■ AVAILABLE DATA:

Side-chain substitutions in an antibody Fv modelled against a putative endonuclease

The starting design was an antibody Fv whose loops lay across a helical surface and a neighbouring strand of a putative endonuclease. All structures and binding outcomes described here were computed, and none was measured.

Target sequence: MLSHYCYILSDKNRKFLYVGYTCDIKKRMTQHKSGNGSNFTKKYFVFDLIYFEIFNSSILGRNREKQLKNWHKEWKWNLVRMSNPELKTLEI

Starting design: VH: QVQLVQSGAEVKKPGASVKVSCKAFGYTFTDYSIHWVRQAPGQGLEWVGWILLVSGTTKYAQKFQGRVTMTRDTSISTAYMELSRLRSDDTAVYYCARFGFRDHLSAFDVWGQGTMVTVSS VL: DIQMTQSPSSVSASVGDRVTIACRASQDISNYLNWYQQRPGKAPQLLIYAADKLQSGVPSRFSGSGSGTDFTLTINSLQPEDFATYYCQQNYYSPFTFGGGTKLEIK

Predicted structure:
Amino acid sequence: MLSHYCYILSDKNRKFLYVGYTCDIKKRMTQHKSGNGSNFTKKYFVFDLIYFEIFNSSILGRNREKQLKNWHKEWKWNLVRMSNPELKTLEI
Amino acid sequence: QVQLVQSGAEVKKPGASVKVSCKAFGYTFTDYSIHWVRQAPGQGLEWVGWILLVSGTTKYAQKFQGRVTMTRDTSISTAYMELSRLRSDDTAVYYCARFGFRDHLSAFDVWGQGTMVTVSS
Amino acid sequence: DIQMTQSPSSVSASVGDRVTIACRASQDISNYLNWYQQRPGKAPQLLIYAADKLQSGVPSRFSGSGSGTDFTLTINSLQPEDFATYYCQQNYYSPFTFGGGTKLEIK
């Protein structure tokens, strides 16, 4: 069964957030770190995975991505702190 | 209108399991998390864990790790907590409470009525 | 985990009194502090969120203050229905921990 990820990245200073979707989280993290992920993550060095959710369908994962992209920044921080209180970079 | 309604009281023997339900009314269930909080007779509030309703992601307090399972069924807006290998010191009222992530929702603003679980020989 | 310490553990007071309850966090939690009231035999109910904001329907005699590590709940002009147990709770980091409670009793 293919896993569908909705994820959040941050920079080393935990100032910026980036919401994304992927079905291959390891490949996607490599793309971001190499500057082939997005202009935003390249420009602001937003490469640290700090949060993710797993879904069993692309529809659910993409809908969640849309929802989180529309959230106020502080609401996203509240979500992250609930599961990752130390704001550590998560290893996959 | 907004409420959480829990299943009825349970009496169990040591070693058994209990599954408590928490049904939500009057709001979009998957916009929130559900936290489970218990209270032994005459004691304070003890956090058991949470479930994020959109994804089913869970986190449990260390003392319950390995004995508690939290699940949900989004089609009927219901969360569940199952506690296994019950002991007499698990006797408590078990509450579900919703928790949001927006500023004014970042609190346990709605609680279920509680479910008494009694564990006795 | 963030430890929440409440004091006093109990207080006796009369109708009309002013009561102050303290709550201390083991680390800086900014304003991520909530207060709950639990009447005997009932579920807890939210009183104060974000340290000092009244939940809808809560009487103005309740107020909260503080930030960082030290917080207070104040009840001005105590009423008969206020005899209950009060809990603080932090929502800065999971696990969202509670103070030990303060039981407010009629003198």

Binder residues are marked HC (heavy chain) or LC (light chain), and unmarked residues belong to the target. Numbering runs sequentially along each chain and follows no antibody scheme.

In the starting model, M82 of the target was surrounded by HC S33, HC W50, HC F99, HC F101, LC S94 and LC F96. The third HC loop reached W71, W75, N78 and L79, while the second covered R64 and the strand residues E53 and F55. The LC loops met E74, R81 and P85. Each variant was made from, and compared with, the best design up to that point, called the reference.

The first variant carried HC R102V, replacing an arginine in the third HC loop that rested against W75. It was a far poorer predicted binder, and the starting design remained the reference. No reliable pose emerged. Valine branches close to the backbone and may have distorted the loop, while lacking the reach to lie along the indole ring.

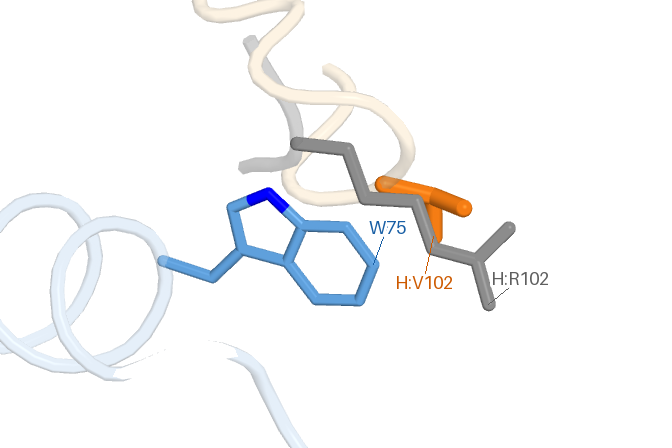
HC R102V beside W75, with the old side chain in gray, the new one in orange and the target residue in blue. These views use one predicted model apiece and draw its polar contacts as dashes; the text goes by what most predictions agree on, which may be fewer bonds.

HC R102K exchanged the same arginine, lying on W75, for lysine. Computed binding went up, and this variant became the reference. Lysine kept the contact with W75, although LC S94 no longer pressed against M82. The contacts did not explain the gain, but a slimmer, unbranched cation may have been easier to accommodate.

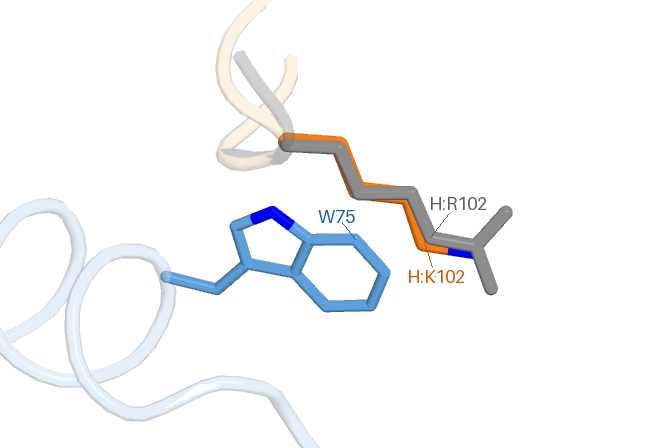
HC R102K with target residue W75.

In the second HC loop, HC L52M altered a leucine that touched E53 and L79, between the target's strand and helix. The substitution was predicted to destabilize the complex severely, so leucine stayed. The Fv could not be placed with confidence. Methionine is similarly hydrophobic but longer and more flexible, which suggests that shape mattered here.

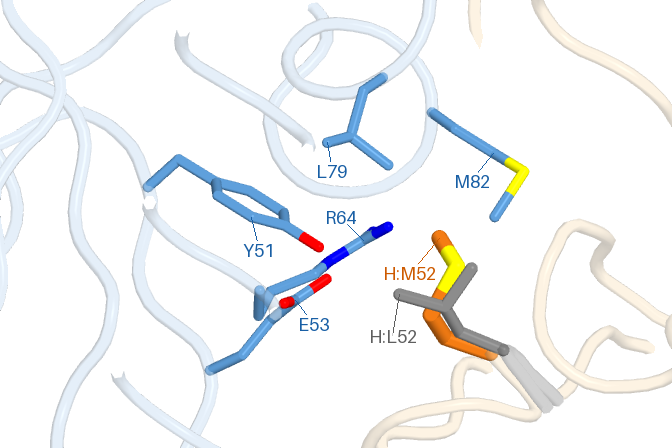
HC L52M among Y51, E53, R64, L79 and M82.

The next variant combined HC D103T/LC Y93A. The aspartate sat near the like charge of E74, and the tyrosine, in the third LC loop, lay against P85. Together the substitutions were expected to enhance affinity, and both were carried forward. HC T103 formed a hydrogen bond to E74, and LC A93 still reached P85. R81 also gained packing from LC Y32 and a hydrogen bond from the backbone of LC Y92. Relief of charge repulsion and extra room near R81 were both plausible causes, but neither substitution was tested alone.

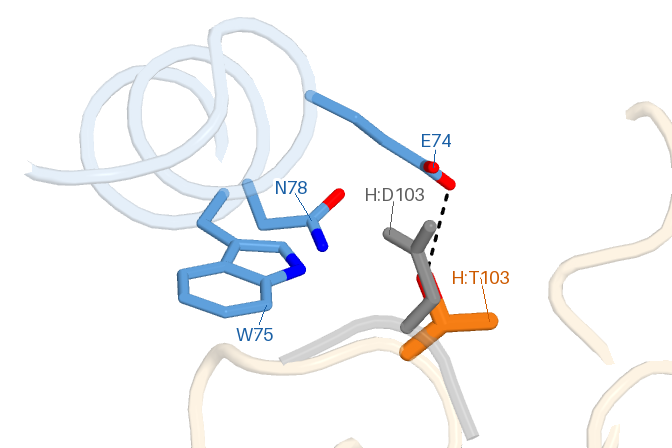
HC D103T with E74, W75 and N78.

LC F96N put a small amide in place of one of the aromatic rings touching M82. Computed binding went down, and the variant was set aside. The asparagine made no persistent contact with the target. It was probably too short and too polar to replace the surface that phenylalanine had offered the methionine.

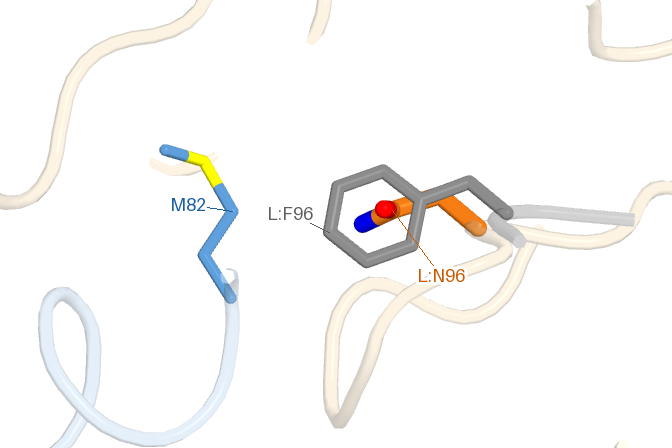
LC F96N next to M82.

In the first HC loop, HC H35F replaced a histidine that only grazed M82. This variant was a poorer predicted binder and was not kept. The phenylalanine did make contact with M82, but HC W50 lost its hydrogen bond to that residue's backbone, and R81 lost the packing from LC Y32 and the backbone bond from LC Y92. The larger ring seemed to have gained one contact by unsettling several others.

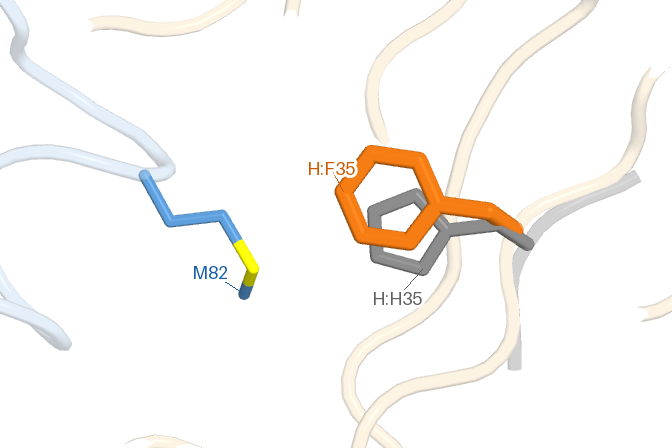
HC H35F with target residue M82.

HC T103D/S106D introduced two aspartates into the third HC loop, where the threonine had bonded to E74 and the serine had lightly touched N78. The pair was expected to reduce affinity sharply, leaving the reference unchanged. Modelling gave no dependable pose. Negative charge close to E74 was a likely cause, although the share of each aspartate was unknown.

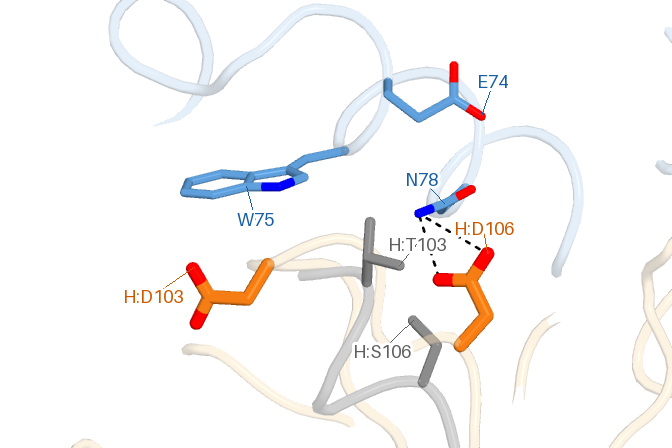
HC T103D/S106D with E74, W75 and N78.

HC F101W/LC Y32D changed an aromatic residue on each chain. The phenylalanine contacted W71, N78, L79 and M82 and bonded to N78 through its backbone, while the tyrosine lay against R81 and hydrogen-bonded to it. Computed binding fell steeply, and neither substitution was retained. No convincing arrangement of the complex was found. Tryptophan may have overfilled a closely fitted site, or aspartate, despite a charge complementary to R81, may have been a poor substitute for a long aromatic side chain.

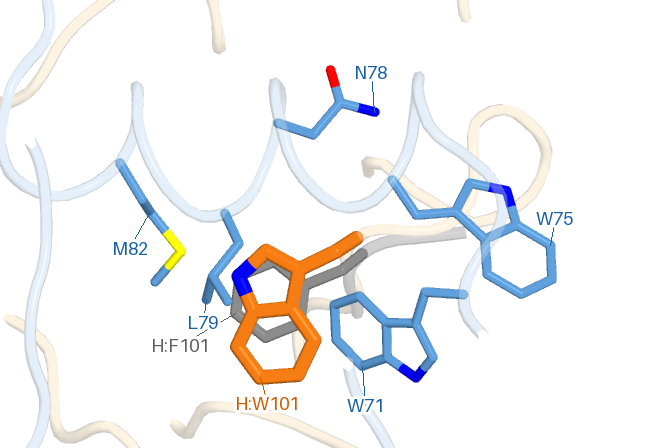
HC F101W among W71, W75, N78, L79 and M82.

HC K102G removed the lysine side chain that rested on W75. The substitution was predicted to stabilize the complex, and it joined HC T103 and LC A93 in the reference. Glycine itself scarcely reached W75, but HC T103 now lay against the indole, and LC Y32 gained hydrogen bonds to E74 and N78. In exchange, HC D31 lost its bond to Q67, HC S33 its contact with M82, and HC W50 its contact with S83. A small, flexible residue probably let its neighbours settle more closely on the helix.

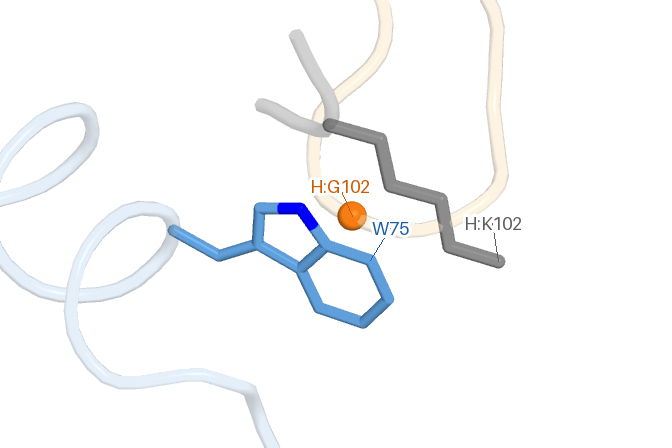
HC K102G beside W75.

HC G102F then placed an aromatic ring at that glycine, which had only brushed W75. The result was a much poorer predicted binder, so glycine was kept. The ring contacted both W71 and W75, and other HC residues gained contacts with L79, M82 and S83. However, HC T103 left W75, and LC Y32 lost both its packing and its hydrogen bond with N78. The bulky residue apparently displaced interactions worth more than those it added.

■ WORK INSTRUCTIONS: Copy out, from the listing above, every line that contains the word "beside".

■ SOLUTION:
HC R102V beside W75, with the old side chain in gray, the new one in orange and the target residue in blue. These views use one predicted model apiece and draw its polar contacts as dashes; the text goes by what most predictions agree on, which may be fewer bonds.
HC K102G beside W75.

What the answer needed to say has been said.